Уэйс пожал плечами. Осрик взял поводья капеллановой кобылы, а Филипп и Годфруа повели лошадей обеих дам, и мы прошли вдоль длинной стены дома через ручей в широкий двор, обнесенный забором.
— Ну вот мы и в Лондоне, — сказал Эдо.
— Наслаждайся, пока можешь, — ответил я. — Мы здесь ненадолго.
Тот факт, что мы тряслись в седлах целую неделю, не имел никакого значения для Гилфорда; я подозревал, что священник захочет ехать в ближайшее время. Он так ничего и не сказал о сообщении, которое вез, или о человеке, которому оно было предназначено. В дороге я не раз спрашивал его об этом, но он каждый раз отказывался отвечать. Это сильно беспокоило меня, потому что мы должны были спешить, но не понимали, почему именно.
— Тогда я сегодня же навещу веселых девиц в Судверка, — заявил Эдо.
Я не возражал.
— Валяй, тебе же не надо хранить супружескую верность.
— В Судверка? — переспросил Радульф. — На этой стороне реки есть бордели и получше.
Эдо повернулся к нему.
— Да что ты понимаешь в девках, щенок? Держу пари, тебе приходится видеть голую женщину не чаще раза в год.
Радульф самодовольно улыбнулся.
— Чаще, чем ты смог бы сосчитать.
— Это он за сестрой в бане подглядывал, — сказал Годфруа.
Я рассмеялся вместе со всеми; глаза Радульфа сузились и он сурово уставился на Годфруа, который хранил бесстрастное выражение лица.
В конюшне Осрик показал нам свободные стойла, а затем оставил нас, пока мы снимали седла и уздечки с лошадей. Они усердно поработали несколько дней и честно заслужили отдых. Я надеялся, что для следующей поездки мы сможем получить свежих лошадей; у Мале были неплохие лошади, четыре из них даже лучше, чем хорошие, а высокий черный жеребец напомнил мне Ролло. Два конюха споро приступили к работе, чистя лошадей и осматривая их копыта.
Вскоре вернулся Осрик с полными ведрами воды и мешком зерна, под мышками он умудрился зажать пучки свежего сена; как только мы закончили с лошадьми, он провел нас обратно через темный двор в зал.
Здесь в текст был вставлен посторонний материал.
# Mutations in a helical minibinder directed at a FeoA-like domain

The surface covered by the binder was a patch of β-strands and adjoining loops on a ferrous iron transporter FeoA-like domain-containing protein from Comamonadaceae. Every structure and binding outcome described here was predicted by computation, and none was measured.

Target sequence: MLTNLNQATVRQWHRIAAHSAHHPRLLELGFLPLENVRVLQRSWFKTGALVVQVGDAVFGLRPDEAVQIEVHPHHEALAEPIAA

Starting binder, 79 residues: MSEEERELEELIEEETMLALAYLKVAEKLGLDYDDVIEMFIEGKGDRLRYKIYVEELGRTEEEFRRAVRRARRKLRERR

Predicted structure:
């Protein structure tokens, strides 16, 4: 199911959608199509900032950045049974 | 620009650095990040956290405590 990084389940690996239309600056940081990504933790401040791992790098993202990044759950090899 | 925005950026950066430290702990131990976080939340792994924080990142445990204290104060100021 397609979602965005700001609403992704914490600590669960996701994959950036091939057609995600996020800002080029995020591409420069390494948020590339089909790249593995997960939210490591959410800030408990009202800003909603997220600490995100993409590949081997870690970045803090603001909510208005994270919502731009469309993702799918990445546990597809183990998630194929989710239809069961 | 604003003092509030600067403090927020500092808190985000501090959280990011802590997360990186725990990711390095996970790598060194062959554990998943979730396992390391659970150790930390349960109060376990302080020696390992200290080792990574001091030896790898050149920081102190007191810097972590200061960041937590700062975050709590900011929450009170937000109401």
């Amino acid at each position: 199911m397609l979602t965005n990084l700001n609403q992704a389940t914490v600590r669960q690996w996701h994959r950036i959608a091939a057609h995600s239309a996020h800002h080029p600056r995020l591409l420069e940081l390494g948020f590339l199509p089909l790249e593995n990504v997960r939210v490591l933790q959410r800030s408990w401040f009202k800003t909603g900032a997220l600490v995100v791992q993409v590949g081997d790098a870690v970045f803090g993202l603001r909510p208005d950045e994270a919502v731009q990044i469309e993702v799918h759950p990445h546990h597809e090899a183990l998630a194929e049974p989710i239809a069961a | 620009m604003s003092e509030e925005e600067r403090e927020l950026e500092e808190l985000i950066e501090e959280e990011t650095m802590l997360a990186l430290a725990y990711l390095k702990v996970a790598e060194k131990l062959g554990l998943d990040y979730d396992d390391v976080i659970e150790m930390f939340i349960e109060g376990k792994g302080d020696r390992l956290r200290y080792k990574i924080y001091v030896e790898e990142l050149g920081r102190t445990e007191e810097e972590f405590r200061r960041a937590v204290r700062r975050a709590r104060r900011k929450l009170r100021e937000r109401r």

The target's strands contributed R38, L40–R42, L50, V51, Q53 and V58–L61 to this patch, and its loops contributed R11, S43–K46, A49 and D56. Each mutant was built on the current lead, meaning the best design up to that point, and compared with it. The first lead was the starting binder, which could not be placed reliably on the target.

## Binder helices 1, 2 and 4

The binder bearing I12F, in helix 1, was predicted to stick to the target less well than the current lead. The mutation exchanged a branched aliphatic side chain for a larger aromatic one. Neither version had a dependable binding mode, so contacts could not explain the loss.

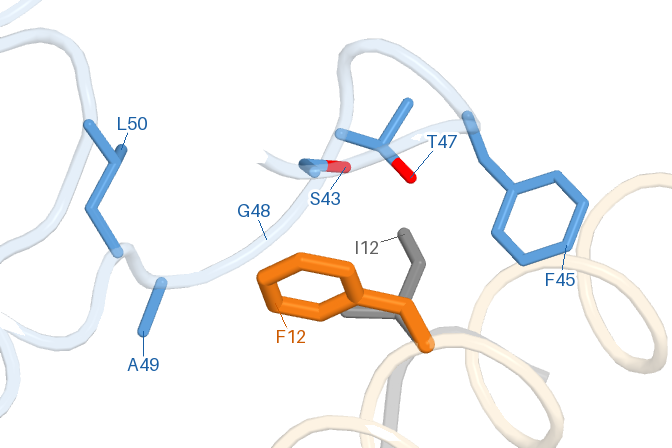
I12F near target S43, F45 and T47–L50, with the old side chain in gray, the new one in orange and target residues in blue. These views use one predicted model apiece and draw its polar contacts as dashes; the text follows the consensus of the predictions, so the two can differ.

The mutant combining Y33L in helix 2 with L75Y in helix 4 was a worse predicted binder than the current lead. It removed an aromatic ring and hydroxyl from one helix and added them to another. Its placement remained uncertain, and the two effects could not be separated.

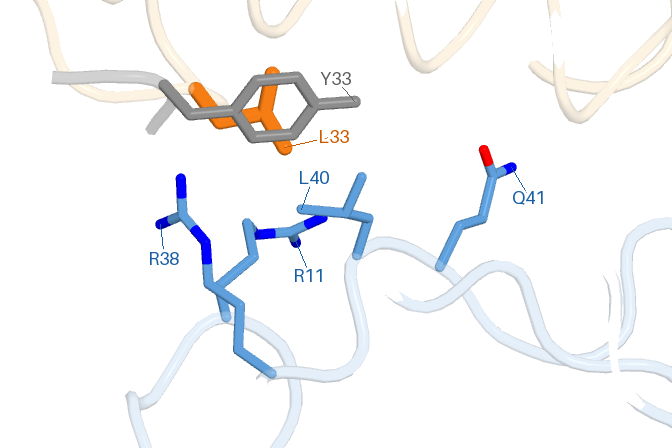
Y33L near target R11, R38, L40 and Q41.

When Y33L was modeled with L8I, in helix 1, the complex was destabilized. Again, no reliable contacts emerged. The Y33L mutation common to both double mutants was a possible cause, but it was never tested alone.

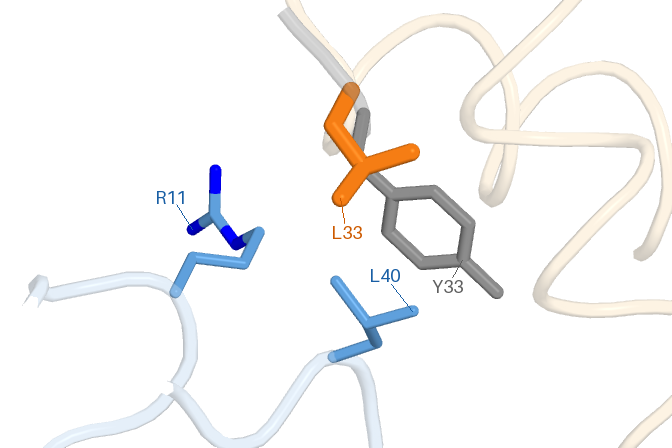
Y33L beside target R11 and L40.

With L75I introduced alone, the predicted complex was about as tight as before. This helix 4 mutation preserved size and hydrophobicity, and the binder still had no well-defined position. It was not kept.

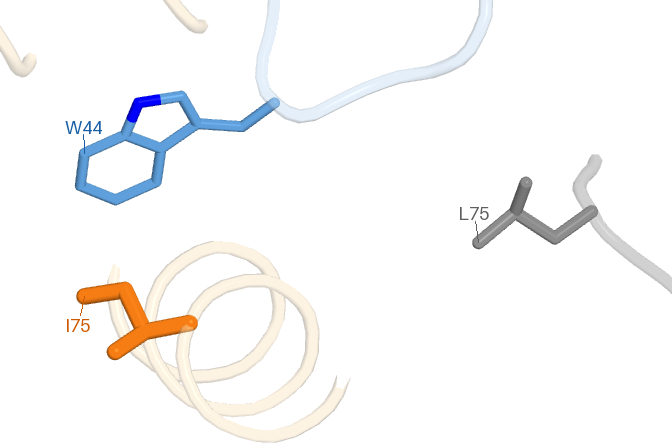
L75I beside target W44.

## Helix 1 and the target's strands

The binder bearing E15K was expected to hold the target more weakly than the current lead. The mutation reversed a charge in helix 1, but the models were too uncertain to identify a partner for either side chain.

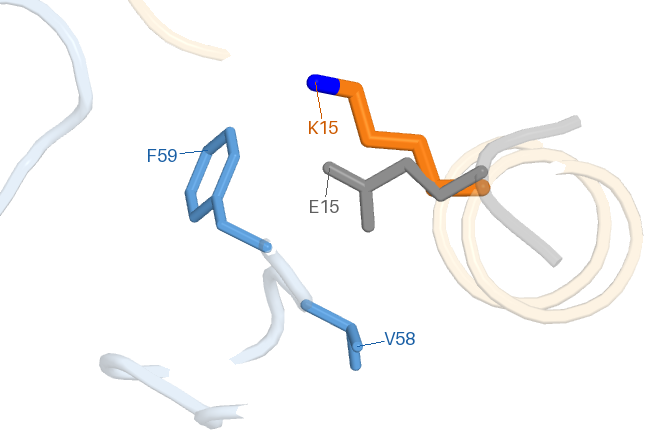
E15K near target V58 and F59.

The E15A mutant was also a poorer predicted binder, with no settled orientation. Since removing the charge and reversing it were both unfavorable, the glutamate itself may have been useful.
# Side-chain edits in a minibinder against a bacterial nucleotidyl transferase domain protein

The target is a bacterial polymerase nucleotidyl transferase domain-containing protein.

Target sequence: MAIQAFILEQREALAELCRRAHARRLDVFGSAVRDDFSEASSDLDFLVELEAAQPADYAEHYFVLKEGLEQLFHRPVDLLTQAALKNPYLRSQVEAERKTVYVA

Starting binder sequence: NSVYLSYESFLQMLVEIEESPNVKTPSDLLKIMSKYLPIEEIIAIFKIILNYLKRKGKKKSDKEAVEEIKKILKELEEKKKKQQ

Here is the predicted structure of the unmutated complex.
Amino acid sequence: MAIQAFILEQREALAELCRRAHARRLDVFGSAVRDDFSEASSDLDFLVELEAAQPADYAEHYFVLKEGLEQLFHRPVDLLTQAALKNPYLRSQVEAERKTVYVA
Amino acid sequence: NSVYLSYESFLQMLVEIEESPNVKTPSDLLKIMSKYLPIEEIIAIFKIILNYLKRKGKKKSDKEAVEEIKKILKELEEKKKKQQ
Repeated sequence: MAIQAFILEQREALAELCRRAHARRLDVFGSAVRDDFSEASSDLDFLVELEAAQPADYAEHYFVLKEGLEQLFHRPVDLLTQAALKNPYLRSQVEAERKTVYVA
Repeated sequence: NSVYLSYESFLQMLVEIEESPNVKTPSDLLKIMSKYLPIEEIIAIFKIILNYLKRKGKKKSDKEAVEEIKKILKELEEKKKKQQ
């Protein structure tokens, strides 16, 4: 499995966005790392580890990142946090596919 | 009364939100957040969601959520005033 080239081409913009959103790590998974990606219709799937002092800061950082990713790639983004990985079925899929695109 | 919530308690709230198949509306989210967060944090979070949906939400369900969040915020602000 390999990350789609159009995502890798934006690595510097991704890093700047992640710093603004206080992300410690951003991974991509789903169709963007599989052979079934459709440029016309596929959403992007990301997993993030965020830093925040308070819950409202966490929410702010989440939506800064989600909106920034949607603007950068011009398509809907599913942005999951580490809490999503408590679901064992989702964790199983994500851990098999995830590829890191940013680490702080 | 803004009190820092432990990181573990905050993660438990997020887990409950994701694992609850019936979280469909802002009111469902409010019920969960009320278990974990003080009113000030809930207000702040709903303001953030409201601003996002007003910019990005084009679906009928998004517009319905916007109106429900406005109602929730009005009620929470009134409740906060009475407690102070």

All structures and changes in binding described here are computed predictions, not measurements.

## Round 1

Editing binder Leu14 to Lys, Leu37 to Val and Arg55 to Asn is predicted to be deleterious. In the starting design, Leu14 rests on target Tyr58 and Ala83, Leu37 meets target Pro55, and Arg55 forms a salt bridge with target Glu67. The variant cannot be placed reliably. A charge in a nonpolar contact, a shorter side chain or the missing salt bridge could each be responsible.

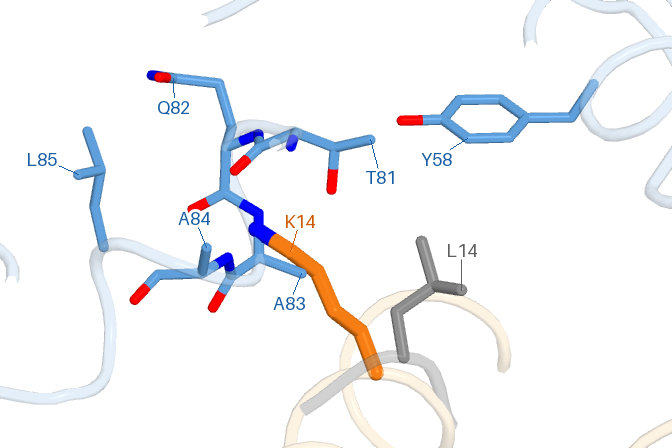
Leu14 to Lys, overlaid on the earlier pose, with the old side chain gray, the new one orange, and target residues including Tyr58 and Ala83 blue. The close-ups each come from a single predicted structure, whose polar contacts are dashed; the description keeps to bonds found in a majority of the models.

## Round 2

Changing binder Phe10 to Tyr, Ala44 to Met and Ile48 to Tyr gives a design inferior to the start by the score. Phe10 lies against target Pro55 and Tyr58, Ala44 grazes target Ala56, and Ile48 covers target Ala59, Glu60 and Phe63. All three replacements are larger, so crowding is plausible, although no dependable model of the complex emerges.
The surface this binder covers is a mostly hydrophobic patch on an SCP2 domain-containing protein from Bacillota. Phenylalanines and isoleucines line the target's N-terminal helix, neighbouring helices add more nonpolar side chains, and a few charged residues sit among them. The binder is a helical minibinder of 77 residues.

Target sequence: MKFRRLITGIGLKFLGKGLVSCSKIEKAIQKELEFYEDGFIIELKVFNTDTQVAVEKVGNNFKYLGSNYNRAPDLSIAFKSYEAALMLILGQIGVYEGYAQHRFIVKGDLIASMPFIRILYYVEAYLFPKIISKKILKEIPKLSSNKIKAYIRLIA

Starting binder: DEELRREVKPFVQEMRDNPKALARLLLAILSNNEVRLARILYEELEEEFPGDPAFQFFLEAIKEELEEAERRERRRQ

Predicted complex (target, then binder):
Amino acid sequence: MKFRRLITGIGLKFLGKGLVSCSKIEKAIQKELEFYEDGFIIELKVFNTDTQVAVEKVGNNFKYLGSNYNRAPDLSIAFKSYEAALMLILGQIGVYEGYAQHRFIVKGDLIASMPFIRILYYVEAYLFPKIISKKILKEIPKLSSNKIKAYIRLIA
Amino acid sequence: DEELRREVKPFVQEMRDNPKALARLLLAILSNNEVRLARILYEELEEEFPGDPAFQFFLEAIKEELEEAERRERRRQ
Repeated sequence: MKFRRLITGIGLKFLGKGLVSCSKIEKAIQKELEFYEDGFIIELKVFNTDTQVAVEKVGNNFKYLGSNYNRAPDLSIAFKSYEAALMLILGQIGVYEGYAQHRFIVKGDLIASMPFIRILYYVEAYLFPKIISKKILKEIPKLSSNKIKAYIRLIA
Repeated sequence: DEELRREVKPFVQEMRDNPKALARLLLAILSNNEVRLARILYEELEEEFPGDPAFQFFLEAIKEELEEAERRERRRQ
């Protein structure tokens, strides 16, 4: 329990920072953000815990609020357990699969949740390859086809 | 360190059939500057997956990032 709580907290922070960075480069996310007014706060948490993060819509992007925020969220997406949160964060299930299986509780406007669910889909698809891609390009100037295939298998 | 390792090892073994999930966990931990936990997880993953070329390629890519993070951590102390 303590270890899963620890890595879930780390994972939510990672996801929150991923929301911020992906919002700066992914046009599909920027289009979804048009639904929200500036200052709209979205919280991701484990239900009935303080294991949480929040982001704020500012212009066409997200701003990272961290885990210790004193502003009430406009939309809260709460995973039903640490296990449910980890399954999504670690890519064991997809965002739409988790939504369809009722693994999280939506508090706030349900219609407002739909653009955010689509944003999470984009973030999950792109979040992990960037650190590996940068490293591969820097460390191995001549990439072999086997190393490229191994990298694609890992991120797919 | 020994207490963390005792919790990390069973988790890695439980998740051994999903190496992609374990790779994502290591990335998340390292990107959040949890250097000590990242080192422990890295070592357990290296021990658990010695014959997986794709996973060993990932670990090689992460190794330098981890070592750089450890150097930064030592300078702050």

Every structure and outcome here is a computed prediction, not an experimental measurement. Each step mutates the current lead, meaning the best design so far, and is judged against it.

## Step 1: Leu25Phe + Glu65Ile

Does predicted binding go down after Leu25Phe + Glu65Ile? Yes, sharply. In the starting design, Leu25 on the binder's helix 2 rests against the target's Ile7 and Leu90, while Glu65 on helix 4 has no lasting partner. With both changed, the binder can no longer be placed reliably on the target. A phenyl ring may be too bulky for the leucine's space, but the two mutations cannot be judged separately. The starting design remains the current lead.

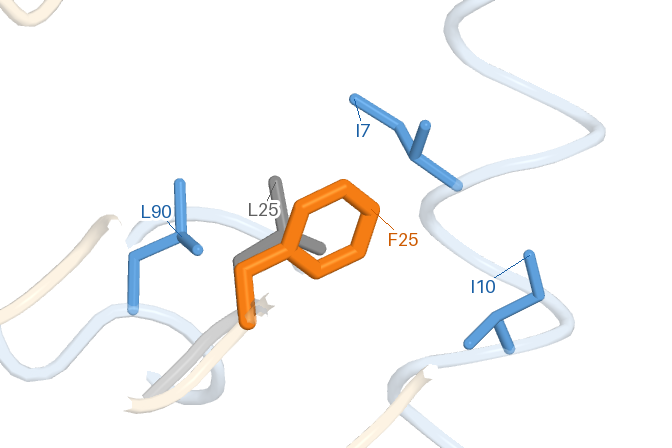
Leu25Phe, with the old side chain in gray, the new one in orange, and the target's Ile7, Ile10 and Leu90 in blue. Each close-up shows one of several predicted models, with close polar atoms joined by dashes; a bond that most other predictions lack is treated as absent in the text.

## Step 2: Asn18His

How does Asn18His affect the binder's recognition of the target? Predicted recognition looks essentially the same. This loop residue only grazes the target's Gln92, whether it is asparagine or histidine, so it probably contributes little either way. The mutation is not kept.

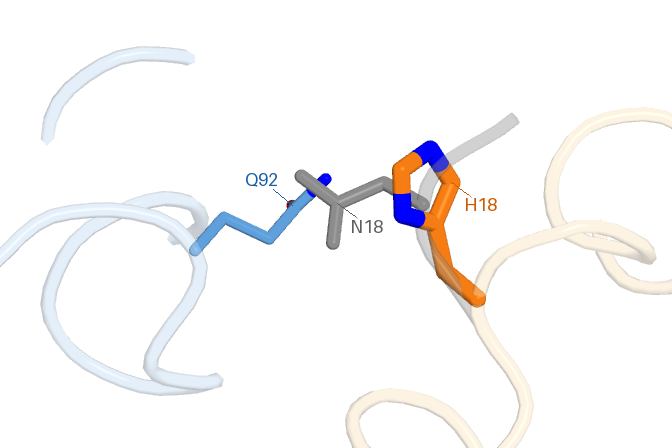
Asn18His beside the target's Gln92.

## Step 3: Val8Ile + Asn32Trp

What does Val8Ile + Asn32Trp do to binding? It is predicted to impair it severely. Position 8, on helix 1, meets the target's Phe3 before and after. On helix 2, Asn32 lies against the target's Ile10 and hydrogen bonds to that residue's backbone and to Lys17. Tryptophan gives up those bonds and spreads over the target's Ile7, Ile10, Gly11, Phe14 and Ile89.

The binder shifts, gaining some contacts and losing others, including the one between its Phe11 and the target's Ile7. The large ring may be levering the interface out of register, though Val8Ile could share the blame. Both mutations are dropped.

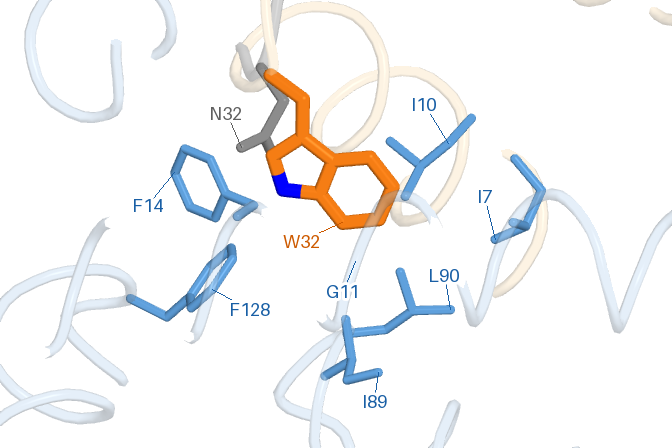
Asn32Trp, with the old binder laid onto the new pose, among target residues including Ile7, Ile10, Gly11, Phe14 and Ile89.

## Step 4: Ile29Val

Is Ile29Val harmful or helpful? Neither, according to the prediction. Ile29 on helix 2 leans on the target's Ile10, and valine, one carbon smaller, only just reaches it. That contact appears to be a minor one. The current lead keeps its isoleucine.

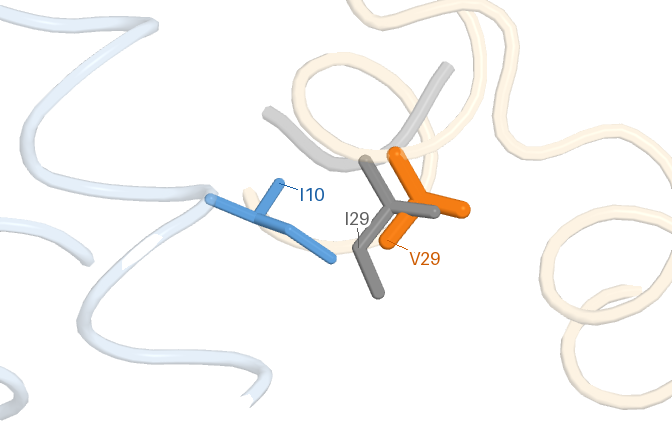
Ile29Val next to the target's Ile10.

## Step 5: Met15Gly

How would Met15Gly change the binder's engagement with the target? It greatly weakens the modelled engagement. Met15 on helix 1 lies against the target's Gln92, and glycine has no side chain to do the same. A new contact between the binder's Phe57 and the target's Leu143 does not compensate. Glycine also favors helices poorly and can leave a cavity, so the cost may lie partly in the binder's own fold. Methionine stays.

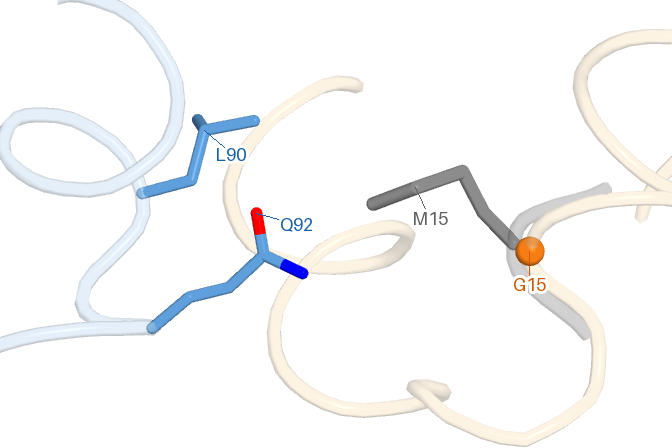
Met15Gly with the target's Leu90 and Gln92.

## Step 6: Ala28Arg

За все это время он не сказал ни слова, даже конюхам, которые, думаю, говорили на одном с ним языке.
Внутри было темно, окон не было совсем, а стены были закрыты кожаными шторами, чтобы не пропускать сквозняков. Очаг недавно протопили сырой древесиной, огонь потрескивал и курился белым дымом. Гилфорд с Вигодом сидели на табуретах перед низким круглым столиком с кувшином и кружками, а над ними стоял такой густой запах медовухи, хоть топор вешай.